One of the conference events was a "controlled burn" which, as if directed by a deus ex machina with a wicked sense of anti-woke irony, quickly evaded control by the team of Strong Firewomen andbecame a raging wildfire requiring the evacuation "of hundreds" of people, and endangering
livestock. That is the first layer of absurdity.
The chaser comes in the form of how this lamentable accident was used by a trusted representative of the international press corps, The Guardian (see below). The actual Banff fire and its Authorised Narrative-defying origins were, quelle surprise, not reported on, though a photo of that Banff lady-fireman fire was deployed for completely unrelated purposes: to demonise heretics in the Climate Catechism for their online blasphemy.
This bizarre, emotional screed against debate is quite strange in itself and not remotely anything to be called "journalism" (what, pray tell, is a "violent tweet"?), the gratuitous slap at "Musk" looking like yet another detail of phony positioning for future reference.
Curious, is it not? Why the venom-soaked rhetoric? The Guardian bares its teeth here, and shows the creaking machinery of myth-making and aggressive vilification that our own longstanding press will enthusiastically fire up to generate social antagonism.
The Guardian's near hate-parody begs the question of why this is being done. To reiterate: it feels
preparatory, like groundwork laid for coming attractions. And while illuminating the end-game is
beyond the scope of this essay, the Guardian's overkill is enough to make one appreciate the value of the Dad's Army of bloggers, mums, night-shift types, gamers, and retirees on social media noticing things and reporting them to fight back against the frankly ridiculous in a meaningful way.

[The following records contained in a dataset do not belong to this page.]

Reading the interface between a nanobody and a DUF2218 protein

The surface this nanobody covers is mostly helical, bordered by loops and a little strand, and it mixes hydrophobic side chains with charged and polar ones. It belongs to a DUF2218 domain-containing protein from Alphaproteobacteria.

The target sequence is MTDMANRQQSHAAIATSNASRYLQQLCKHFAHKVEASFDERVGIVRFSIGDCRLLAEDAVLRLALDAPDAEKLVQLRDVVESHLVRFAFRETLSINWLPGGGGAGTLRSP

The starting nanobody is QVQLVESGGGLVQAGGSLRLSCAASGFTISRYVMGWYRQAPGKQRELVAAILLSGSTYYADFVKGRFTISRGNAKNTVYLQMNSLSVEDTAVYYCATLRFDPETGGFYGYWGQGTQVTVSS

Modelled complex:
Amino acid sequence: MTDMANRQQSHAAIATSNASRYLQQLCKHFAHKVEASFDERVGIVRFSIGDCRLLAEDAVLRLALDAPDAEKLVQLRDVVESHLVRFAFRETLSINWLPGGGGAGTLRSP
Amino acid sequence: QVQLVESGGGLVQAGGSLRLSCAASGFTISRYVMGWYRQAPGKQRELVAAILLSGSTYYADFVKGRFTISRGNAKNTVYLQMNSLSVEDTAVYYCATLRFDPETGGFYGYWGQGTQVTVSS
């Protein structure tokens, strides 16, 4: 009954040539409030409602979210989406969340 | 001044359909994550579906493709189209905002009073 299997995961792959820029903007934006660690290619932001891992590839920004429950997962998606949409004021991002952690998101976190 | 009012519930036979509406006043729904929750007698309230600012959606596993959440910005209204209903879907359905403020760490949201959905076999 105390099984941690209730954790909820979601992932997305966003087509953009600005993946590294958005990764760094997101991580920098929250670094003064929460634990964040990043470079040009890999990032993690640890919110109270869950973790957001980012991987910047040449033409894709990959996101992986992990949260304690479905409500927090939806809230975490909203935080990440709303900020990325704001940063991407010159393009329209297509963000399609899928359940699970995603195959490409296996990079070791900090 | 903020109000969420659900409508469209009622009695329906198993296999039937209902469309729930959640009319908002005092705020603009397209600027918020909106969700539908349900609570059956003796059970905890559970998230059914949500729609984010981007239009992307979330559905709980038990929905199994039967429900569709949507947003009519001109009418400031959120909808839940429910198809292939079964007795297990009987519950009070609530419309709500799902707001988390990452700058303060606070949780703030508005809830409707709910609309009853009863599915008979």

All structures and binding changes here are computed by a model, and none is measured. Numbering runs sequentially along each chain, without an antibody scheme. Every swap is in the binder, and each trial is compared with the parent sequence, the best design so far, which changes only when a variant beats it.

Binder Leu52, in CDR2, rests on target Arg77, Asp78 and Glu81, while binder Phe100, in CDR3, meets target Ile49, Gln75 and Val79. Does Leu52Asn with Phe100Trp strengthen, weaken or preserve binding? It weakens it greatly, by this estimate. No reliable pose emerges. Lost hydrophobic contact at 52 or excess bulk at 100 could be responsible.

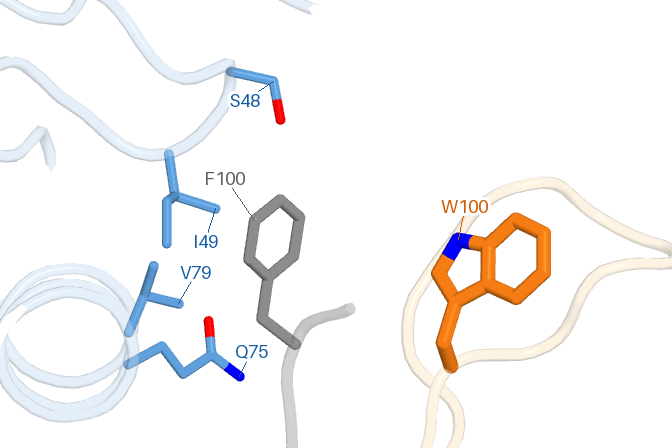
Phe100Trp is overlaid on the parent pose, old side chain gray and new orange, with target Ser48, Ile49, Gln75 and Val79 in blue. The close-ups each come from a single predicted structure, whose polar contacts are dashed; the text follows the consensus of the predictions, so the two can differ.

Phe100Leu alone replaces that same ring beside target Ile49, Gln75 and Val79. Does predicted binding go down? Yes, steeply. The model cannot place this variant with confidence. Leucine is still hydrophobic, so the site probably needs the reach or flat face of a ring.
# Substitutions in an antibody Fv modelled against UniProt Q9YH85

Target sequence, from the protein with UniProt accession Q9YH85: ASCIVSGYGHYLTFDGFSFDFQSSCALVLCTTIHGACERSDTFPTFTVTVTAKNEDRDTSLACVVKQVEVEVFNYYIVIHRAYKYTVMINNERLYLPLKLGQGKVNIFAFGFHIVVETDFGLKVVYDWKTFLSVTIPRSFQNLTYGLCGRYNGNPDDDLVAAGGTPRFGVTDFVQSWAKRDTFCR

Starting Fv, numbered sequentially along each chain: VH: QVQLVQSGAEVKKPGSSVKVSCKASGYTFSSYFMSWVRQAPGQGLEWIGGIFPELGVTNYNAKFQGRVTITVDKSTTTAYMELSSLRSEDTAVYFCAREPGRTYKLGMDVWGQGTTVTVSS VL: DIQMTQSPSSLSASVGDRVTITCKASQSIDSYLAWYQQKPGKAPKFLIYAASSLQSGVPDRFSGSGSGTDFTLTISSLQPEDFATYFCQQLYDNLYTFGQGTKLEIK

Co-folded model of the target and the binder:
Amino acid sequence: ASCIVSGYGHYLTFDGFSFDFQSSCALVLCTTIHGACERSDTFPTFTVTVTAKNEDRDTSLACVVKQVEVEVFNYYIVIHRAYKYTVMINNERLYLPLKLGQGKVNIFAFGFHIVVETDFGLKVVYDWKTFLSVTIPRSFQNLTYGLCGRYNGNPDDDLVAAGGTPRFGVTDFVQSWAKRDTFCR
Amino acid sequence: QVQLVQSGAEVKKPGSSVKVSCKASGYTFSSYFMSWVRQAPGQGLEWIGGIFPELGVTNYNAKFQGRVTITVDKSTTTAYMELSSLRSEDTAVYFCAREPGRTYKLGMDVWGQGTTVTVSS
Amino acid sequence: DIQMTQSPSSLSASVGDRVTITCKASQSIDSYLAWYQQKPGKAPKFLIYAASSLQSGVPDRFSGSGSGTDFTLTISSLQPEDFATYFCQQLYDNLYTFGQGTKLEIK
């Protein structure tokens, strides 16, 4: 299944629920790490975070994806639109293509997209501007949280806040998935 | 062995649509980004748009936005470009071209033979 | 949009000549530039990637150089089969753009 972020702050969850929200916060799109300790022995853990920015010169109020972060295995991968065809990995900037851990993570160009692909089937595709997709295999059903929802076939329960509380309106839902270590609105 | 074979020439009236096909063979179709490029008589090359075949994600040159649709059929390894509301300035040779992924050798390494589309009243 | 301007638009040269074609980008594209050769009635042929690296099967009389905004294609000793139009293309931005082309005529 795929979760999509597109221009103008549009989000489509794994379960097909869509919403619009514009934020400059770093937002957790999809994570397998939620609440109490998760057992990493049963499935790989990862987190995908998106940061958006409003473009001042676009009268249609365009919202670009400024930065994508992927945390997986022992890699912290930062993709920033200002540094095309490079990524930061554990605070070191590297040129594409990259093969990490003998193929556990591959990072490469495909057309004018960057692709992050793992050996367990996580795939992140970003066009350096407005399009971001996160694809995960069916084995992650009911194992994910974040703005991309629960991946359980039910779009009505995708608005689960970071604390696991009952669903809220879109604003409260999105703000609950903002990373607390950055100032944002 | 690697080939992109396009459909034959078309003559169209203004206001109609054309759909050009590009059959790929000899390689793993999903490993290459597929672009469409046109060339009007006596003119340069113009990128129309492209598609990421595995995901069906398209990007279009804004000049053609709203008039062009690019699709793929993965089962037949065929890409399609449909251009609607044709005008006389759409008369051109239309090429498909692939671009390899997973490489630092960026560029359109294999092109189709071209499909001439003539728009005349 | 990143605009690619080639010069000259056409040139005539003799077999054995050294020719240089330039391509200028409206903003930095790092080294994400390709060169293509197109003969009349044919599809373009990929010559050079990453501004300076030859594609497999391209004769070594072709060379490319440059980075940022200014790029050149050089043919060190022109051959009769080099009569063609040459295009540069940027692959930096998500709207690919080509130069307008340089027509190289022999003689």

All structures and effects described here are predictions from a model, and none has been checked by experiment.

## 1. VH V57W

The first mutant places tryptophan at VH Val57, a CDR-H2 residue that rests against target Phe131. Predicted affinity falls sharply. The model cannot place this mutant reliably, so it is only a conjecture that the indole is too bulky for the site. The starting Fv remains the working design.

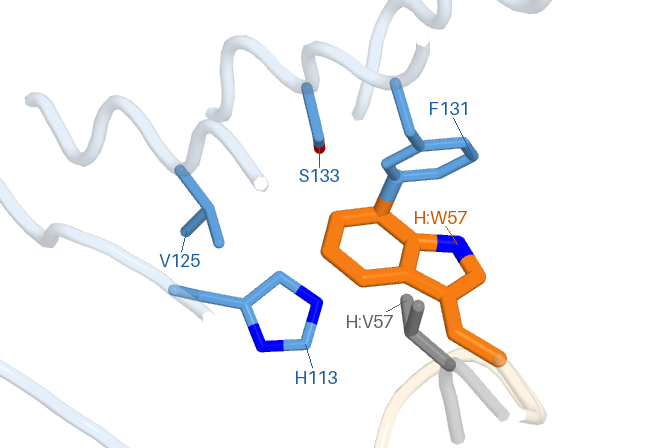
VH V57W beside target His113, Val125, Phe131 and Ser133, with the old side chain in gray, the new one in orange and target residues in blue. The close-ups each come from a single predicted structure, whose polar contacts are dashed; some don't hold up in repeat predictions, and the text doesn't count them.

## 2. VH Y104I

Our laughter is that of the boy pointing out the Emperor's nakedness. The alternative, just "sitting
there and acting like it's normal" is how we lose. Assimilating obviously stupid and wrong things as if they were "normal," being bullied out of our common sense, is how, as Voltaire says, society is groomed for further tasks.
So, keep laughing, and keep noticing the method behind the madness. Resist the absurd. Laugh and point and remember what normal is, for this may be how we save ourselves.